Trænheim

Synagogue de Trænheim

Au 18ème siècle un petit oratoire, inauguré en 1723, avait été aménagé dans une maison particulière. Une synagogue fut construite en 1842 sur un autre emplacement, mais après le départ de la dernière famille juive, en 1923, le consistoire du Bas-Rhin vendit la synagogue qui fut aussitôt démolie.

On peut voir encore les vestiges de l'oratoire, qui subsistent dans le grenier d'une maison de Trænheim. Il s'agit de la seule synagogue d'Alsace présentant des peintures murales.
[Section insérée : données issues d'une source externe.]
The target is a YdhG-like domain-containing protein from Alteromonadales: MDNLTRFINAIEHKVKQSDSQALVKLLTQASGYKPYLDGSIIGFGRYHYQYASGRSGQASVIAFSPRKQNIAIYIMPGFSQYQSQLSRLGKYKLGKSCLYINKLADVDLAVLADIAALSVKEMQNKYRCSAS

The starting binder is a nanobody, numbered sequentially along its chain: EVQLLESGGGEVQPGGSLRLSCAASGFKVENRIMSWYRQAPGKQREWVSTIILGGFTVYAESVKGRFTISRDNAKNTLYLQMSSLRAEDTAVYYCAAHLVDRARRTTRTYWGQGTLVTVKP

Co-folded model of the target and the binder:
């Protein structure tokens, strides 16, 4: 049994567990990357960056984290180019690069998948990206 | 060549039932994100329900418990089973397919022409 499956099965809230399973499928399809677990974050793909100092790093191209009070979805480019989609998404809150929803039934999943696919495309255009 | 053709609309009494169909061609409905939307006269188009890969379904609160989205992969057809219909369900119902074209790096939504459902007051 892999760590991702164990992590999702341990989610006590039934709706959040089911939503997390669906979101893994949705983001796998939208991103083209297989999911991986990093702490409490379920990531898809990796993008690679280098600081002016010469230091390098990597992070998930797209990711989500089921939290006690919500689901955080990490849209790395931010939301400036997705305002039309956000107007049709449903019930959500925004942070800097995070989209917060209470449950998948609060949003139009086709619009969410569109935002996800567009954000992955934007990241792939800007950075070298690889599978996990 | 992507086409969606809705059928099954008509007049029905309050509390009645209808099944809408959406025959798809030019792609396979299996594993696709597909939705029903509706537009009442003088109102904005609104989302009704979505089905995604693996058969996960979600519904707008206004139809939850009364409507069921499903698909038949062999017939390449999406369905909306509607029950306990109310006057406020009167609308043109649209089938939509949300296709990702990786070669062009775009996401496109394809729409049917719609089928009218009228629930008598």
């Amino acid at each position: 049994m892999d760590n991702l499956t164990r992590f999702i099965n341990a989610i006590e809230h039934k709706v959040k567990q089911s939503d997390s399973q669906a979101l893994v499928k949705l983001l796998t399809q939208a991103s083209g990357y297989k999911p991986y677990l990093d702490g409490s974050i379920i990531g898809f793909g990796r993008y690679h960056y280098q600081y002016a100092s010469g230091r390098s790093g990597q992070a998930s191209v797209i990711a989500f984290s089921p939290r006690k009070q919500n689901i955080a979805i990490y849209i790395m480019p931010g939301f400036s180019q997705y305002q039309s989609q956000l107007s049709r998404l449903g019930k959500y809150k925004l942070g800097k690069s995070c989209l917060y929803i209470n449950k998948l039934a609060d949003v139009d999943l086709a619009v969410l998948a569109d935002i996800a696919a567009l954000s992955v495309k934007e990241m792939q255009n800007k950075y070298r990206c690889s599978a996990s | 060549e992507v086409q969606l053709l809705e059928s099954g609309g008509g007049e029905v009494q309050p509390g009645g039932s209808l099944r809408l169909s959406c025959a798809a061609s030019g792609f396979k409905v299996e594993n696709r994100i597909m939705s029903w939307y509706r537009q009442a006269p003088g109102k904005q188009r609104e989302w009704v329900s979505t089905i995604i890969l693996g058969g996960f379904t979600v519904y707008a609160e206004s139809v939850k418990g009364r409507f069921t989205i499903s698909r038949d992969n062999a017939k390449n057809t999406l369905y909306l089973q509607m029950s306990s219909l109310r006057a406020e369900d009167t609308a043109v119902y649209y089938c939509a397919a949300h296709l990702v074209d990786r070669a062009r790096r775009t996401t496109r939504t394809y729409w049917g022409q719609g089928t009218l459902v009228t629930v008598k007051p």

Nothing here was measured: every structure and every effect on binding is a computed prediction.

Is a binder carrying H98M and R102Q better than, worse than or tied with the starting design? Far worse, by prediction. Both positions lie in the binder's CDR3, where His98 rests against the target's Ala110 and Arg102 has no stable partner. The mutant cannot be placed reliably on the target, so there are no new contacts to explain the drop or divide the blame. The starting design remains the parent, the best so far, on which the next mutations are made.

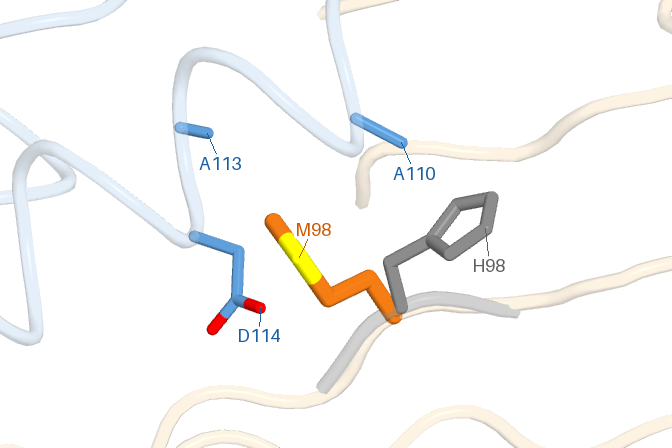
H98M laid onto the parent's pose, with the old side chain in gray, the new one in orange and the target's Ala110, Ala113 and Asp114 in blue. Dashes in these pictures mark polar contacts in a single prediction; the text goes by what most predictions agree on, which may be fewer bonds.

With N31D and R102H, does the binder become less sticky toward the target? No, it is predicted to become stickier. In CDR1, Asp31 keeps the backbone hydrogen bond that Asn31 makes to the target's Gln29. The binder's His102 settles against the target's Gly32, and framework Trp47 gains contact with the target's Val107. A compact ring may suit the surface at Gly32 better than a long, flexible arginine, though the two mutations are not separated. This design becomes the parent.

Ces vestiges ont été découverts au début des années 1990.

LE GRENIER-SYNAGOGUE DE Trænheim
par Bernard KELLER


Le pasteur Bernard Keller nous présente la synagogue-grenier de Traenheim
Réalisation : Jean-Luc Nachbauer / Les Films de l'Europe (début des années 1990)
© Site internet du Judaïsme d'Alsace et de Lorraine

Au centre de Trænheim, une maison discrète, en marge de la rue principale. Dans la cour, la descente à la cave porte une date, 1582. Mais c'est en montant au grenier qu'on découvre ce que cache la discrétion. Dans la pénombre, l'oeil – qui commence à s'habituer – distingue l'organisation des colombages. Les pans de bois des cloisons servent de cadres à des peintures murales. Sur l'enduit qui couvre le remplissage, des fleurs, des guirlandes, des dessins, énigmatiques au premier abord, et surtout des inscriptions en hébreu, soigneusement calligraphiées.

Grenier
Vue d'ensemble du grenier

A l'évidence, un ancien occupant des lieux était juif et avait aménagé ici, dans son domaine privé, un espace lié à son identité particulière. De nos jours, il n'y a plus de Juifs à Trænheim. Le propriétaire actuel raconte : il y a une vingtaine d'années, peut-être plus, il n'y avait là rien pour attirer l'attention. Les cloisons avaient été recouvertes d'un badigeon de chaux. Celui-ci, en s'écaillant, a probablement laissé deviner qu'il dissimulait un décor car un membre de la famille a gratté délicatement cette couche superficielle et a fait apparaître une première inscription. Signe des temps, la génération suivante s'intéressa d'avantage au grenier et dégagea de nouveau d'autres surfaces. Au bout du compte, ce qu'on peut voir aujourd'hui est quasiment unique en Alsace, région qui est pourtant riche en vestiges du passé de sa population juive. Sous les tuiles et intégré dans la charpente, cet espace de 5,50 x 4,50 m, conserve trois de ses quatre cloisons d'origine dont les décors renvoient à des éléments de la culture religieuse juive.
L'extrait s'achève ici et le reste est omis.